I'm an enthusiast of micro accounts. To be successful with them my belief is that you have to be very careful, very risk conscious and very patient – funnily enough these are qualities that have served me well for quite a few years now. If you can successfully develop these qualities with a micro account it can be a very cheap way of learning. However, in my experience it's nowhere near as easy as you might think. If you are a novice, before you even think about doing it for real my recommendation would be to do it on a demo account just to try out your methodology – once you've got that straight you can go on to the real thing and then ascertain the size and resilience of your gonads. You don't even have to open a demo account – make your own demo account with a spreadsheet and just get prices from your broker or one of the many trading websites. One of the problems I found with demo websites is a restricted range of instruments unless of course you're doing FX. Could it be that brokers would prefer beginners to start on FX?

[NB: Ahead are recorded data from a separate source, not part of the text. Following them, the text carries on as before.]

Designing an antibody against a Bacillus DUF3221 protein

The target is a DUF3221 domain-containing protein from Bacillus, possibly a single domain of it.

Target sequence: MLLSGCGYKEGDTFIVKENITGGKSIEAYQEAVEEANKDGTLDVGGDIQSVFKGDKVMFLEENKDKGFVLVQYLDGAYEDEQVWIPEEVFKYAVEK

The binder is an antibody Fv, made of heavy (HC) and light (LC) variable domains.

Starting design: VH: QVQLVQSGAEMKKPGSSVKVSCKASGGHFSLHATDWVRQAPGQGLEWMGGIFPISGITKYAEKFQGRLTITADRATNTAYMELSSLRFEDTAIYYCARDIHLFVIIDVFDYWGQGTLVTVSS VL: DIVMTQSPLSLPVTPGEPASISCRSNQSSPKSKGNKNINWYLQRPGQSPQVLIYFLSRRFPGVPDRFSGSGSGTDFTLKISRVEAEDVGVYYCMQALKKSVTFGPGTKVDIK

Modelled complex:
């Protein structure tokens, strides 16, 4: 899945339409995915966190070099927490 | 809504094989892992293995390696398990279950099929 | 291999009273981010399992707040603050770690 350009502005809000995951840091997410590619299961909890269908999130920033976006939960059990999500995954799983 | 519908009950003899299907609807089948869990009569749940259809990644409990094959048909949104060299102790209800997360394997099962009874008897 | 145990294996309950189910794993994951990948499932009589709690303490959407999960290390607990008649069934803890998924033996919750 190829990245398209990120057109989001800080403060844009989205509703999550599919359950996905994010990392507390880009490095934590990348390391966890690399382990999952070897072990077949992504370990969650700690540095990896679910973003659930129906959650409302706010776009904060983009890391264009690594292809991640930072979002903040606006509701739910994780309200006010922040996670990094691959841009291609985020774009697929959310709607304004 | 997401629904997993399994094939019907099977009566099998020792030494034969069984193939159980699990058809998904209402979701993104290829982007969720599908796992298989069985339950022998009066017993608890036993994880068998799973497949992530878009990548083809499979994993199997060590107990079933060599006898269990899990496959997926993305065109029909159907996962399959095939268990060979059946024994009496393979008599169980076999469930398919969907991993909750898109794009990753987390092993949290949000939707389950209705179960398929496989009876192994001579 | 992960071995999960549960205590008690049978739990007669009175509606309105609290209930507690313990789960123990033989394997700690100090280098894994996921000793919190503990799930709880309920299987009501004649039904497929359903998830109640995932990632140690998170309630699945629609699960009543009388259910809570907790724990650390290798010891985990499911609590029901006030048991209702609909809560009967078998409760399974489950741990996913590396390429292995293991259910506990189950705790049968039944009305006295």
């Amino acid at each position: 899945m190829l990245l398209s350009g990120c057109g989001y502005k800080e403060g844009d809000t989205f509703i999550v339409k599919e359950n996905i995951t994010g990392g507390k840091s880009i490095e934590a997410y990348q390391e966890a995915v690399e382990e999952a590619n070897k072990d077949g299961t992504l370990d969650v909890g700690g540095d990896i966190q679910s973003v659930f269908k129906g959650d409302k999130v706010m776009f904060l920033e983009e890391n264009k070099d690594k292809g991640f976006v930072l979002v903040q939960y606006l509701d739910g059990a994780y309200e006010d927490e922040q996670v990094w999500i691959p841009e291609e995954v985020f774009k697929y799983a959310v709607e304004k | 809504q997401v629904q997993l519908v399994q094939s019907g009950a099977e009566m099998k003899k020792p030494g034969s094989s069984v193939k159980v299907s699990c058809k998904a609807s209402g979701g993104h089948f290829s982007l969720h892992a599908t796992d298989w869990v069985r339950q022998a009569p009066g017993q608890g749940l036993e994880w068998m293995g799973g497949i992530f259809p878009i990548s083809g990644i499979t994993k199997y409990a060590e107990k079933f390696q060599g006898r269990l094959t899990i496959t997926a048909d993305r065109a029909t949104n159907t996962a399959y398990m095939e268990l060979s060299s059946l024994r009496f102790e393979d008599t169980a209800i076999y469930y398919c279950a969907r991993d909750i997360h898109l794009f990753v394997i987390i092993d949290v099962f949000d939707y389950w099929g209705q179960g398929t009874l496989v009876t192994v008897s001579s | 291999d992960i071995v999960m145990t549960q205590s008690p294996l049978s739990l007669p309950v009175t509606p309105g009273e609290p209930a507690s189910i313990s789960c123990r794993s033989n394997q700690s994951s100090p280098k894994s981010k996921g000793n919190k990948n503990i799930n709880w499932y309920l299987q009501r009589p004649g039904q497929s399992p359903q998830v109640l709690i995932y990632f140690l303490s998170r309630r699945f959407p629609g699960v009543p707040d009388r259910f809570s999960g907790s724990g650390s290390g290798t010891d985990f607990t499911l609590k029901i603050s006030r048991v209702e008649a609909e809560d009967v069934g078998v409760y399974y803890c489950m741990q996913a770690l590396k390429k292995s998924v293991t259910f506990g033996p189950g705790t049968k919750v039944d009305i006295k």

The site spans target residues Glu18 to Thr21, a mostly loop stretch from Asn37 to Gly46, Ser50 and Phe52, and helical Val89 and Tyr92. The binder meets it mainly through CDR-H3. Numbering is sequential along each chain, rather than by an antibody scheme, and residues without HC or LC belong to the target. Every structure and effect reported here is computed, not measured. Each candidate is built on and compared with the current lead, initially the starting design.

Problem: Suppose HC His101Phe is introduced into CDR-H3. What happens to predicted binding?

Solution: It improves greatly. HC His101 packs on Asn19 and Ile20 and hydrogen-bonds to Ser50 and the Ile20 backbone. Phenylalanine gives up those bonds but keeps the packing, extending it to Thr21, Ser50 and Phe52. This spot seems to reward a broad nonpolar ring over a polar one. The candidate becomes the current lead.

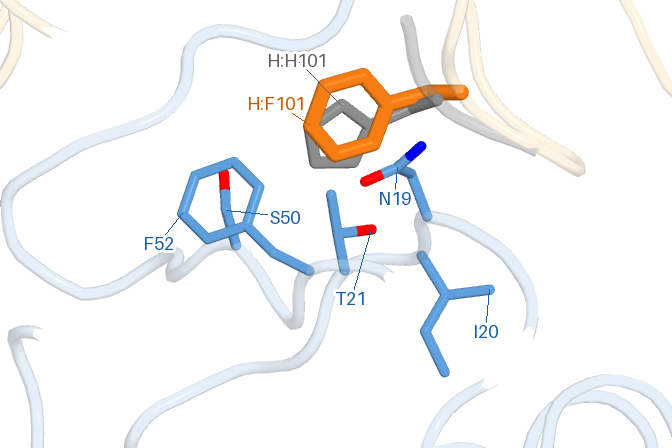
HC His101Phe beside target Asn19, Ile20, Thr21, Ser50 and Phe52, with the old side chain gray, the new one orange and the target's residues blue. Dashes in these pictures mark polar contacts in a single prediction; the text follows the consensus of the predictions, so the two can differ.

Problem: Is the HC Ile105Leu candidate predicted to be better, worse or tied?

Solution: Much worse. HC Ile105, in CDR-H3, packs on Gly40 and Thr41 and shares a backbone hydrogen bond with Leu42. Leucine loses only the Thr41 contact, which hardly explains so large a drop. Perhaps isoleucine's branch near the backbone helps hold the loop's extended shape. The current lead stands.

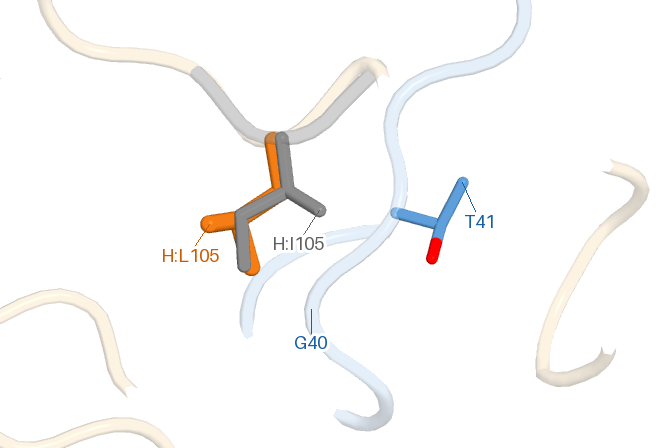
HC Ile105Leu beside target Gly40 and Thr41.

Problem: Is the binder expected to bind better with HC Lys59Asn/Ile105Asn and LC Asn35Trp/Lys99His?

As an experiment, 6 months ago I started a micro spread bet account (US S&P 500 shares ) with £1000, to see what I could do. I've now just about doubled it and managed to keep drawdown no greater than 16%. So, a grand in 6 months – doesn't seem to be the way to untold riches and the easy life: you could get more than that stacking shelves in the local supermarket! But what did I learn? Well actually, nothing new. Just all the old lessons that have been around for ages and are available free. E.g. Keep an eye on risk at all times; don't let losers run away i.e. cut losses – very easy in theory but very difficult to do for real; don't rush – think about everything and study your charts carefully; one or 2 basic old-fashioned indicators can be helpful but it's no good following them blindly; with such a small account it's important to grab profits when they're there – wait too long and they disappear in a puff of smoke and counter-trend . Running your profits (for too long) can be an expensive mantra to follow in my experience. Keep an eye on the market index and get a feel for any rhythms which may develop.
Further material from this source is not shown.